'What kind of problem?'
'He'd be with a foster family for a few months, and then he'd be back, well ahead of schedule. At first I didn't pay much attention. It happens. But it started to become a thing. Hey, Paul's back. The temporary family couldn't… well, I was going to say 'couldn't cope', but it never seemed to be that. Not exactly. It was just, here he is, back again. And you need to bear in mind these were families who'd looked after a lot of kids, who were good at taking children in and making them feel all right. We'd have him placed and mentally wave him goodbye, then five weeks later I'd go into the home and there he'd be, sitting on a windowsill, looking out. I'd ask him what had happened and Paul would say the same thing the families did: it just didn't work out.'
She paused and took a sip of her coffee, as if considering long-ago mistakes. 'Anyway, finally it's decided that we need to step up the search for an adoptive family, some longer-term solution. So I talked to Paul, and told him that's what we were going to try to do. He nodded — he's about six, seven years old at this stage, bear in mind — and something tells me he's not agreeing with the idea, just recognizing it was what was going to happen and his role is just to let it roll on. So I asked him, didn't he want to find a permanent family? And he looked me right in the eyes and said, 'I had one. It's gone. When everything is in place, I'll get it back.''
I felt cold across the back of my neck. 'He remembered us?'
'Not necessarily. But he knew that once there'd been something else. You don't have to be the brightest firework in the box to realize his position wasn't natural, and he was a very smart kid. You could tell. That's all it was. Kids often get this feeling they've been abandoned, taken away from where they ought to be. Even the ones who haven't been adopted get it. The 'I should be a fairy princess' syndrome, or 'I am rightfully a king and when I cry the earth cries with me'. That's what I thought it was.'
I'd watched the abandonment part of the video many times without really confronting what it must have been like for the child who was left behind. In the last three months I hadn't really cared what he'd felt. I tried hard to do so now.

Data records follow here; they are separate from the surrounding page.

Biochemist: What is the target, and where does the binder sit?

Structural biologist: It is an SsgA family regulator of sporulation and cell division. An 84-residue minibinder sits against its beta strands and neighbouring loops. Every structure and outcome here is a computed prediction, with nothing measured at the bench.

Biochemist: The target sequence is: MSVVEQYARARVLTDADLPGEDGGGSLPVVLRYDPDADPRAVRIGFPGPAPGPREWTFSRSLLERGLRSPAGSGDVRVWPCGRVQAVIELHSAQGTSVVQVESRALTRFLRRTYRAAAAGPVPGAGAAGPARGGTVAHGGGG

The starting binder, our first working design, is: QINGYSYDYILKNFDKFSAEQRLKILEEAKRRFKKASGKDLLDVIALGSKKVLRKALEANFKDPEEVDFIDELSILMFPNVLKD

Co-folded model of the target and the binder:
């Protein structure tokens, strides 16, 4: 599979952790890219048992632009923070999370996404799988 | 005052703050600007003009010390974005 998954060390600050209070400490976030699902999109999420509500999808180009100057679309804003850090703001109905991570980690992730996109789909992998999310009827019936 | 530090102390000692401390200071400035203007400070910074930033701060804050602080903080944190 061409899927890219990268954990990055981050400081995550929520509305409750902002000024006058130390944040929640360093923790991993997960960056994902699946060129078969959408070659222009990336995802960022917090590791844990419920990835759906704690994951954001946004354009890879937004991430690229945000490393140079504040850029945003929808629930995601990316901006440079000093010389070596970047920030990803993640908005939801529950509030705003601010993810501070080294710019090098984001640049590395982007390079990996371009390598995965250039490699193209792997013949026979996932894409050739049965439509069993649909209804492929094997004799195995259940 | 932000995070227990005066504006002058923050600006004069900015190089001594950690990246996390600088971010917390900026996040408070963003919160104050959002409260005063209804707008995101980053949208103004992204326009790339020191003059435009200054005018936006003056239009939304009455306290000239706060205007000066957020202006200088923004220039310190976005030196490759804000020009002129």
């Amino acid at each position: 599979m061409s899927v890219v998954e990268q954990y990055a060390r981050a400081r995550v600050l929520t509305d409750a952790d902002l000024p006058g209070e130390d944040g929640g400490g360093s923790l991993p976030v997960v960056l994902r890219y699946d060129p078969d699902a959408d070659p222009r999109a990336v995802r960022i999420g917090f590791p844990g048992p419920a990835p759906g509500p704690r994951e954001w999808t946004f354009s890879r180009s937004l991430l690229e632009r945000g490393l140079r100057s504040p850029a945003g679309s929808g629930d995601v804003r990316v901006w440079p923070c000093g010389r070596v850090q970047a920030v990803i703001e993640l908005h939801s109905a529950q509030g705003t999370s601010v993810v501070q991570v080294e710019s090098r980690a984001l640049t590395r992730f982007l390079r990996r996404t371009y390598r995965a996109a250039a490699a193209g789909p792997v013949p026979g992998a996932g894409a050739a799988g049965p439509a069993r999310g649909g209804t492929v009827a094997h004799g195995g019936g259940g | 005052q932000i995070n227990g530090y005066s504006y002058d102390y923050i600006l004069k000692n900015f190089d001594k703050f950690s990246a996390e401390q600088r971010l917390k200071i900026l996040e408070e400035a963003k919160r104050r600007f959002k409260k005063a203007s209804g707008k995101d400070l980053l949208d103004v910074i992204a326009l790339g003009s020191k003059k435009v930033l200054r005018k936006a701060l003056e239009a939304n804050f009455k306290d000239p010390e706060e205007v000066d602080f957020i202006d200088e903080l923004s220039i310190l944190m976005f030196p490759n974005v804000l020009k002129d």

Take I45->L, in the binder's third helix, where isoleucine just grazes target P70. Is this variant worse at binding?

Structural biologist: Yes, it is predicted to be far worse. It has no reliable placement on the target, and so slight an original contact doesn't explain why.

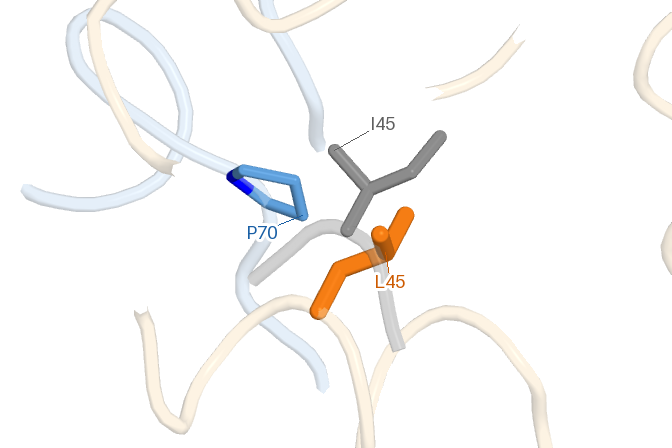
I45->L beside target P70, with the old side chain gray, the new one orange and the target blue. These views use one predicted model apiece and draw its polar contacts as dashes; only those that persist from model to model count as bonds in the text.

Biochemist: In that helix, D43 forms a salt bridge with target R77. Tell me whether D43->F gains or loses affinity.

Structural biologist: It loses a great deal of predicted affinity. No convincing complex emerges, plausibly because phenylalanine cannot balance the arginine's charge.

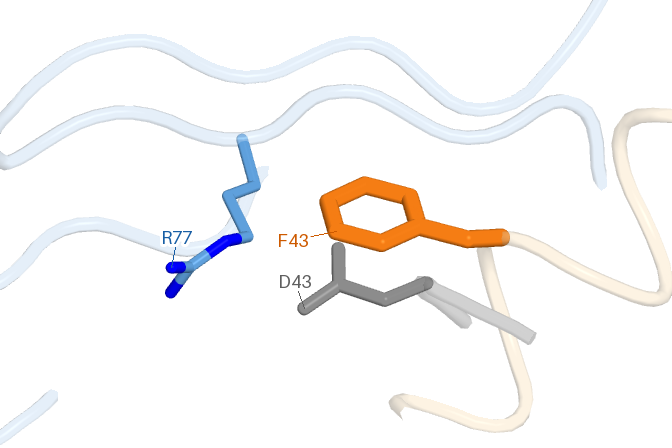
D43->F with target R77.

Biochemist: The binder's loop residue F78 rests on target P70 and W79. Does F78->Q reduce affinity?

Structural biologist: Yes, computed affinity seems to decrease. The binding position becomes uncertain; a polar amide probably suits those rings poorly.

'Look,' I said, 'do you mind if I have a cigarette?'
'Go ahead,' she smiled. 'My husband used to smoke. I like the smell. You do know it will kill you, though?'
'Not going to happen,' I reassured her. 'Just a rumour put around by the gym addicts and health nuts.'
She nodded, no longer smiling. 'Yes, that's what he thought too.'
Something about the way she said it meant that though I smoked the cigarette down, I didn't enjoy it very much. 'So what happened when you looked for a permanent family?'
'I'll tell you.' She was quiet for a moment, before continuing. 'You know, I did that kind of thing for a long time, and I thought about it a lot. Most of me believes that where we're born seeps up into us like water from the soil, that we have leaves like trees do; and where the seed that becomes us first lands, that's who we are and that will determine the colour of our leaves — even if some bird picks us up that same afternoon and moves us fifty, a hundred miles away. Another bit of me thinks well, we're all God's children, aren't we? We're all just human. Isn't that what the Bible says? Two hundred years ago there was barely anything on this spot but birds and some animals and every now and then one of the native people, out hunting in a land so big they called it the world. Now we've taken it and call it our home and go fight wars over it in places half of us can't even spell. So what does it matter if a child is brought up by someone who isn't its kin, or in some other part of the country? Give them a good home and it could be nothing ever happened. I've seen it work hundreds of times. It isn't always easy, but it works, and it's one of the things makes me think we humans aren't such a bad lot after all.'
She shook her head. 'Finding an adopter for Paul just wasn't that simple. He was placed with three families after that. First lasted a year, another foster arrangement. They had an older daughter of their own already. I was dealing with my own things at that time, my husband got sick. I got into work one Monday morning with stuff on my mind and I was told that Paul was in a room on another floor. When people had turned up that day, he was sitting on the step outside. He hadn't run away. His family had put him there. After that, he was back and forth for a few months, then we found him someone else. That one lasted two whole years, by which time he was coming up to nine. Then one day there's a knock on my office door, and the mother was standing there. She told me, politely, that they'd had enough. That it wasn't Paul, not at all, but she had a little baby girl of her own now and they'd just decided fostering wasn't for them any more. I was mad at her, I can tell you. I nearly chewed her head off. That's not the way it works. But… you can't leave a child with people who don't want them any more.'
She picked up her cup, found it was cold, and put it back down. 'Do you…'
'I'm fine,' I said. 'Please go on.'
'I saw Paul again at the home, soon after that. I was feeling sorry for the kid. I told him I thought he'd had a raw deal. He just shrugged. 'I already have a family,' he said, again. I was concerned to hear that he was still thinking that way, and I tried to point out that wasn't the case, not really, and he had to help us in finding him a new set of people to be with. He'd once had a birth mother and father, and that would always be true. But now he had to be with someone new. 'Not them,' he said. 'They weren't real. But I had a brother. He was real. He was just like me.' He put a big stress on the 'just': just like me, was what he said.'
She smiled, faintly. 'I didn't believe him, of course. Thought he was just conjuring; there was something about him by then that was a little … I don't know. But when you turned up at the door tonight, I saw he was right after all. He did have a brother, just like him.'
I nodded, because I had to, but I was thinking that she was wrong and he was wrong too. I resembled him physically, that was all. The idea that the similarity went any deeper made me feel sick inside. I was surprised she could see the resemblance, too, if Paul had been a child when she last saw him.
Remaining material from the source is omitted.